Extracted records:

......

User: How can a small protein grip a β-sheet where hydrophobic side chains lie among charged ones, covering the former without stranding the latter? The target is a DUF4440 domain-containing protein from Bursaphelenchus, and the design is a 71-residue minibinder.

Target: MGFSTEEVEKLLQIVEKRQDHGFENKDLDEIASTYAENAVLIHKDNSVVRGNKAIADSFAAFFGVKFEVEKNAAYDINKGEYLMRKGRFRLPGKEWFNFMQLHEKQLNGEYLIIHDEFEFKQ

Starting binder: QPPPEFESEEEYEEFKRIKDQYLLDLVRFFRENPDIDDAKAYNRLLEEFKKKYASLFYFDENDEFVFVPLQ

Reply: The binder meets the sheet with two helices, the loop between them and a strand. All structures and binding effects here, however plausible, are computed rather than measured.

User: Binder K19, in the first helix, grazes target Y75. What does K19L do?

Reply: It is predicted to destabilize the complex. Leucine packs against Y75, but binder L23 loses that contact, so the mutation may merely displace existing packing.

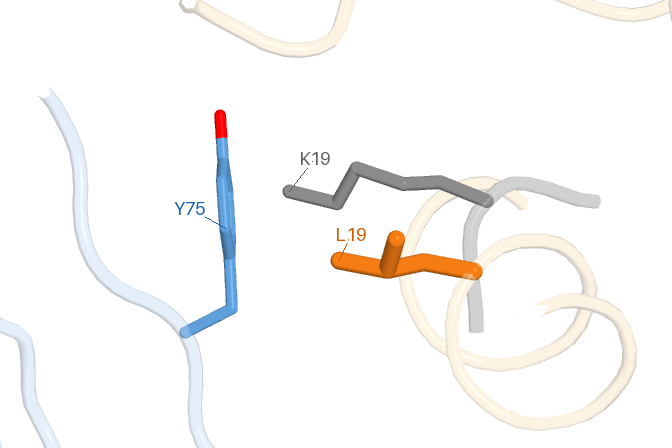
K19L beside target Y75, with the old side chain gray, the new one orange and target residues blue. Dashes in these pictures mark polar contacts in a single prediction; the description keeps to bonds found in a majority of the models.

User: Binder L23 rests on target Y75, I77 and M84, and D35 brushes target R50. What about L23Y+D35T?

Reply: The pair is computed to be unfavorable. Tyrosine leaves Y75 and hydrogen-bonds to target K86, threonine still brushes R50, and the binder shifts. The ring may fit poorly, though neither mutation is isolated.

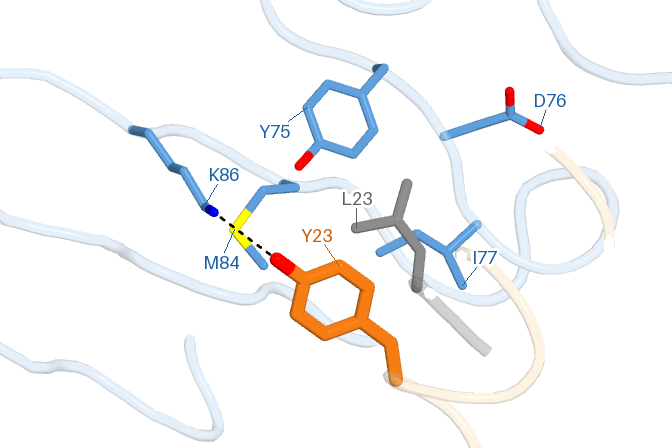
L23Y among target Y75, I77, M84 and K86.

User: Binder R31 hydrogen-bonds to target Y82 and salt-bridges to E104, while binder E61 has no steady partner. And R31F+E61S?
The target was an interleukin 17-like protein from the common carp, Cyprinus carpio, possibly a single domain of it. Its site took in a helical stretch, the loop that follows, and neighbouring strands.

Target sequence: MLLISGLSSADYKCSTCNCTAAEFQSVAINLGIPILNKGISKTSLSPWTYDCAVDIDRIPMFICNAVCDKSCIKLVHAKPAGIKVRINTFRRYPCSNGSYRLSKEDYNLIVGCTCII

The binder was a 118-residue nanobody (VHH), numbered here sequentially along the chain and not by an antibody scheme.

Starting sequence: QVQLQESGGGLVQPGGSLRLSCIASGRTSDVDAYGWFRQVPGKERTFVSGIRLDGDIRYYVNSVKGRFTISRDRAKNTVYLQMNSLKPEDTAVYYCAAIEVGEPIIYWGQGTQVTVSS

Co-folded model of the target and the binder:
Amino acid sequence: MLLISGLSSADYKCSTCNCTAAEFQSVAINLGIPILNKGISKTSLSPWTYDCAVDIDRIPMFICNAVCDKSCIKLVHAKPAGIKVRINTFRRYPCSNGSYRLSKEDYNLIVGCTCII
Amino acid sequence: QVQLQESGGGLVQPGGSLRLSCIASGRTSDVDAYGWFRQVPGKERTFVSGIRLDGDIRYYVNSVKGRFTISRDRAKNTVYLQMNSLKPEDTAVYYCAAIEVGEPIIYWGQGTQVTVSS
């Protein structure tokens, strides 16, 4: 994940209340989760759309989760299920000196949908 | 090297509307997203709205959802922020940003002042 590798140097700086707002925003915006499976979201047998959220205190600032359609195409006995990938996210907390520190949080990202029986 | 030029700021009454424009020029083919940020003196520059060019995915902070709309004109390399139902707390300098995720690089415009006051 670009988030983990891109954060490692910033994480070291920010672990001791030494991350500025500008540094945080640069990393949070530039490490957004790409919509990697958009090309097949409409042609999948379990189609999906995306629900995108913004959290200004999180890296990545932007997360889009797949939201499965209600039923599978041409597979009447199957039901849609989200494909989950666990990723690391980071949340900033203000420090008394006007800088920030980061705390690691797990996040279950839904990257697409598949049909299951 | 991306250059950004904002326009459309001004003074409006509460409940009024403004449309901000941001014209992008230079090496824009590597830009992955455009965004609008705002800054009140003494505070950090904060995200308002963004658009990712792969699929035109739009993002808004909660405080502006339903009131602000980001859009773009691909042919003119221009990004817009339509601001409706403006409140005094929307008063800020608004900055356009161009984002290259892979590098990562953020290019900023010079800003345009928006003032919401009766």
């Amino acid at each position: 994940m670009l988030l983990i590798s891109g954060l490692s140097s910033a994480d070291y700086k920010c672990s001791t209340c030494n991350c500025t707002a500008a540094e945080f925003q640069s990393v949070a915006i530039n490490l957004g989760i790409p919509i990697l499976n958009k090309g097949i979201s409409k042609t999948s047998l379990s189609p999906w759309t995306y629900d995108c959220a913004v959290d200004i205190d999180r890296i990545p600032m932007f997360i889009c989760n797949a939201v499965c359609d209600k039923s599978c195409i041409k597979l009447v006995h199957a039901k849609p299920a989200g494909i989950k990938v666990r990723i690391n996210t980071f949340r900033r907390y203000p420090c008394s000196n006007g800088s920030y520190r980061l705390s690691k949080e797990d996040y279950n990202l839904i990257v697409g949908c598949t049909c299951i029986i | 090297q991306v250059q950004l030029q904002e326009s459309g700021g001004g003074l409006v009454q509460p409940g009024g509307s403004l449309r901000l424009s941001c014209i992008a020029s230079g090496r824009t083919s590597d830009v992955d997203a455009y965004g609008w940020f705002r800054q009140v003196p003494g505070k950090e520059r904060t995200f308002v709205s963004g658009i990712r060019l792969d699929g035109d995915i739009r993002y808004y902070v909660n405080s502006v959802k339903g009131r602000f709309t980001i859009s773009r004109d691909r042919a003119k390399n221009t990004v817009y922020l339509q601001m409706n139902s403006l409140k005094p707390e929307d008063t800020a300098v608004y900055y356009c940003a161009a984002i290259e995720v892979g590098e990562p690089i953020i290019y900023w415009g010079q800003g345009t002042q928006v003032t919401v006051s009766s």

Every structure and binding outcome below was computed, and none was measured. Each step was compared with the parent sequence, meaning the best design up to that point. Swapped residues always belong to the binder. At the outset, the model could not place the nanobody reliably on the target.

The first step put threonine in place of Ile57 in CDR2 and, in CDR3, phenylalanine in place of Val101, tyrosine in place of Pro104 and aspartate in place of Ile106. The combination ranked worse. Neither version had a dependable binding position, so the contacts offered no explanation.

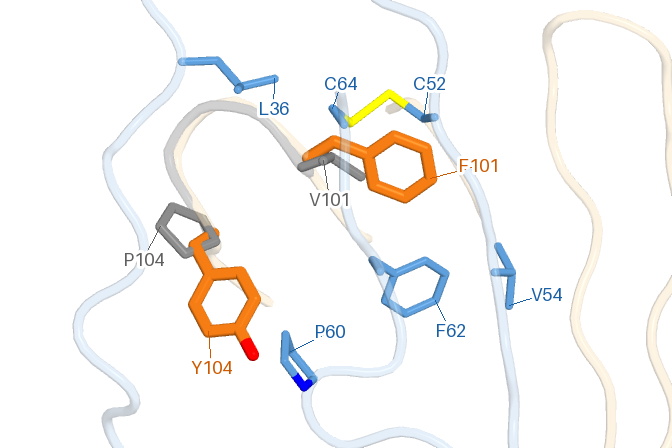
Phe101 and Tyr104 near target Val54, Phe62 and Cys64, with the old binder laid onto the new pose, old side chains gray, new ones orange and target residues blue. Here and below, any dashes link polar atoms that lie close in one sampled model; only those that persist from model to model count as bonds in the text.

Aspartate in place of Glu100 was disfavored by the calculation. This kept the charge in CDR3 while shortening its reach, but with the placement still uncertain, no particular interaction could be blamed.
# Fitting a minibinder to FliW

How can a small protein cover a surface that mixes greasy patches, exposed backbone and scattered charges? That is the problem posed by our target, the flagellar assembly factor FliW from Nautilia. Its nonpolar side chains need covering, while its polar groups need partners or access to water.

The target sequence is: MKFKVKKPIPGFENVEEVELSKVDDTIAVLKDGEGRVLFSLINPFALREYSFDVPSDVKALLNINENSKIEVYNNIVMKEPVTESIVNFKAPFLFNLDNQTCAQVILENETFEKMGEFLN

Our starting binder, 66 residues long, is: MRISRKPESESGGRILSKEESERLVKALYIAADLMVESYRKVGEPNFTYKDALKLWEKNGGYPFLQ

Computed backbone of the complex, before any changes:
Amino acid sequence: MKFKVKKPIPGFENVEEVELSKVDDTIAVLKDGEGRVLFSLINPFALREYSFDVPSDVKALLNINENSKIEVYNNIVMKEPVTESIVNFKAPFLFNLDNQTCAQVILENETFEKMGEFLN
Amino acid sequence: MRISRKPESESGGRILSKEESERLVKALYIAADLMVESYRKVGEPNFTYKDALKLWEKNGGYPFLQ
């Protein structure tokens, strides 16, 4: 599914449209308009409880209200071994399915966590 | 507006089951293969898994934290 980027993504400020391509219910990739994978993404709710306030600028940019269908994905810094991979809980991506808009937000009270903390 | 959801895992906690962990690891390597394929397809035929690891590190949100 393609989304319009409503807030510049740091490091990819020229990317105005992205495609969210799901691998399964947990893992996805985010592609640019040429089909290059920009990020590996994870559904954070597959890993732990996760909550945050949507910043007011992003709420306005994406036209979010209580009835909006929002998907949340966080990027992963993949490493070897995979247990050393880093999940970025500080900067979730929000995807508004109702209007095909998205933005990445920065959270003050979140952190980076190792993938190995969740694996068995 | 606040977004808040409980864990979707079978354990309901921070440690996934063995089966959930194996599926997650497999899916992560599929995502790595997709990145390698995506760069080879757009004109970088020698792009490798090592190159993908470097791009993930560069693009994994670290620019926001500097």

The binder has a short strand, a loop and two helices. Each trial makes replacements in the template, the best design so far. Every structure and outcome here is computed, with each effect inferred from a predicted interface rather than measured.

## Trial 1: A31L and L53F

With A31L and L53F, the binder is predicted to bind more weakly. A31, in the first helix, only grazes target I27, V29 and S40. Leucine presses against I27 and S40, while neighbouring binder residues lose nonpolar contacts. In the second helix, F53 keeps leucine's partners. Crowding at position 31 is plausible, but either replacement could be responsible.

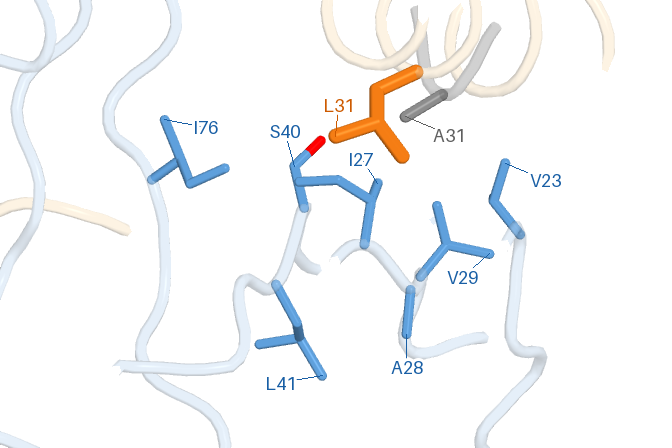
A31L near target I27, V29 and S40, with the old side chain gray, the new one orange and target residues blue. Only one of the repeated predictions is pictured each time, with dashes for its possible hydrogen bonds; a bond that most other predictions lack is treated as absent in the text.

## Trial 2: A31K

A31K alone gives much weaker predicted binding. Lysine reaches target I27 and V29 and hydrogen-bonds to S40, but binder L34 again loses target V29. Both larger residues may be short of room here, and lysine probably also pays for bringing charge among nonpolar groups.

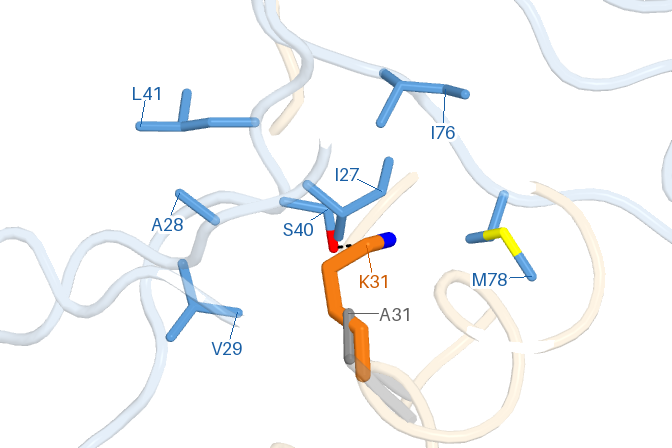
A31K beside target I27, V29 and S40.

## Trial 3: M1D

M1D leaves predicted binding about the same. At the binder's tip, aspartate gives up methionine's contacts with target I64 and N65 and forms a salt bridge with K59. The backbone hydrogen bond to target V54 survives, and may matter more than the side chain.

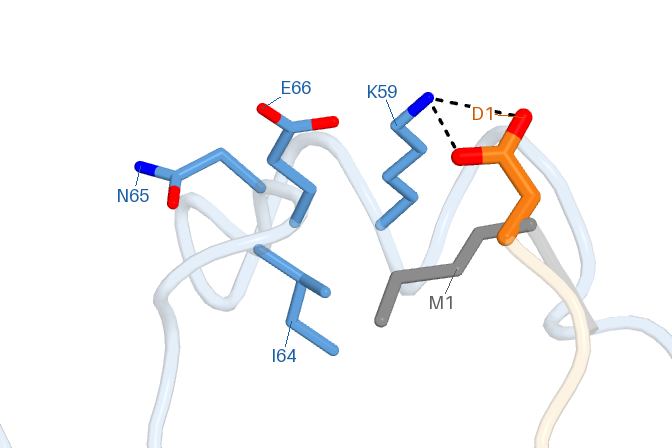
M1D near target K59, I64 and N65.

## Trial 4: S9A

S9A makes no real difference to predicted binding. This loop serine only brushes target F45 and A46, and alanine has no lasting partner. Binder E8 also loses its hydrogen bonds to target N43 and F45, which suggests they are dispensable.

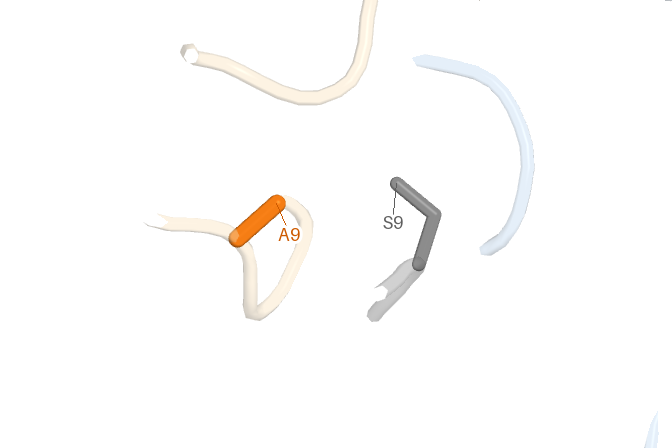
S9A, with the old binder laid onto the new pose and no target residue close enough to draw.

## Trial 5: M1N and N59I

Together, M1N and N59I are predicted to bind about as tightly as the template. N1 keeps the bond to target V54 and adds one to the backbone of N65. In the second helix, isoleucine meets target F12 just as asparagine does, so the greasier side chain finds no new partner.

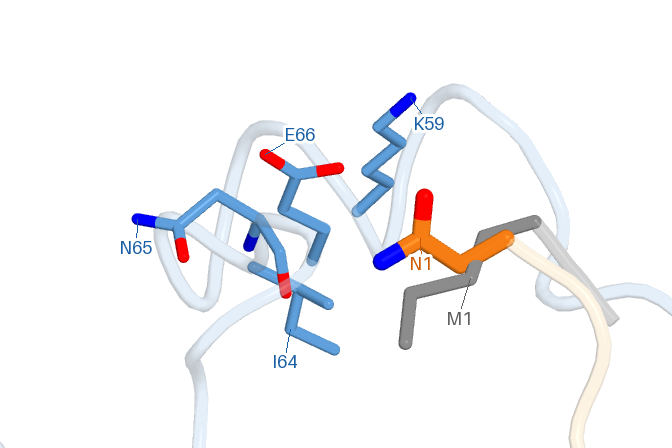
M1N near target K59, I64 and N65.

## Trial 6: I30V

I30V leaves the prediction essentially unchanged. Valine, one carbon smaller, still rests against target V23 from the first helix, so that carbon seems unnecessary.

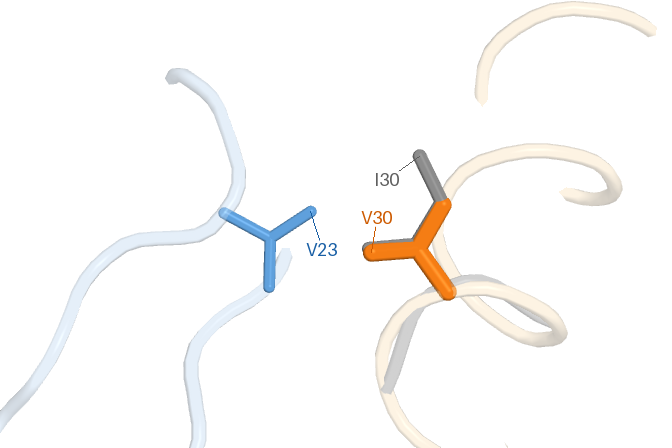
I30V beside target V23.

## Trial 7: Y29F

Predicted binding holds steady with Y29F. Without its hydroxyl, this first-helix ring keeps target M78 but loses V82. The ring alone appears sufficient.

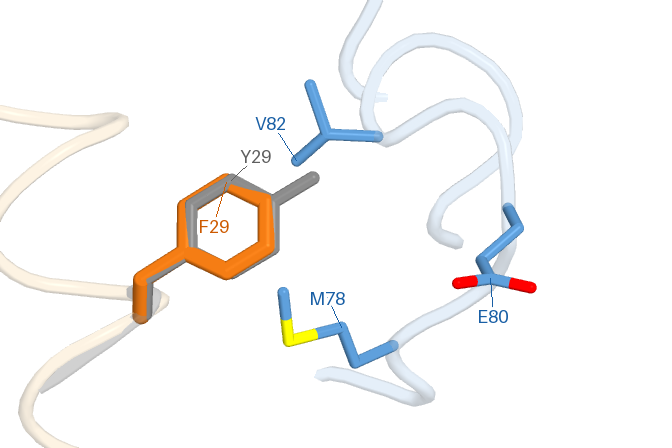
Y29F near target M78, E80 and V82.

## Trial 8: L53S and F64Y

......

**Task objective**
Locate the word "complex" in the records above, and return each line that has it.

**Answer to this exercise**
Reply: It is predicted to destabilize the complex. Leucine packs against Y75, but binder L23 loses that contact, so the mutation may merely displace existing packing.
Computed backbone of the complex, before any changes:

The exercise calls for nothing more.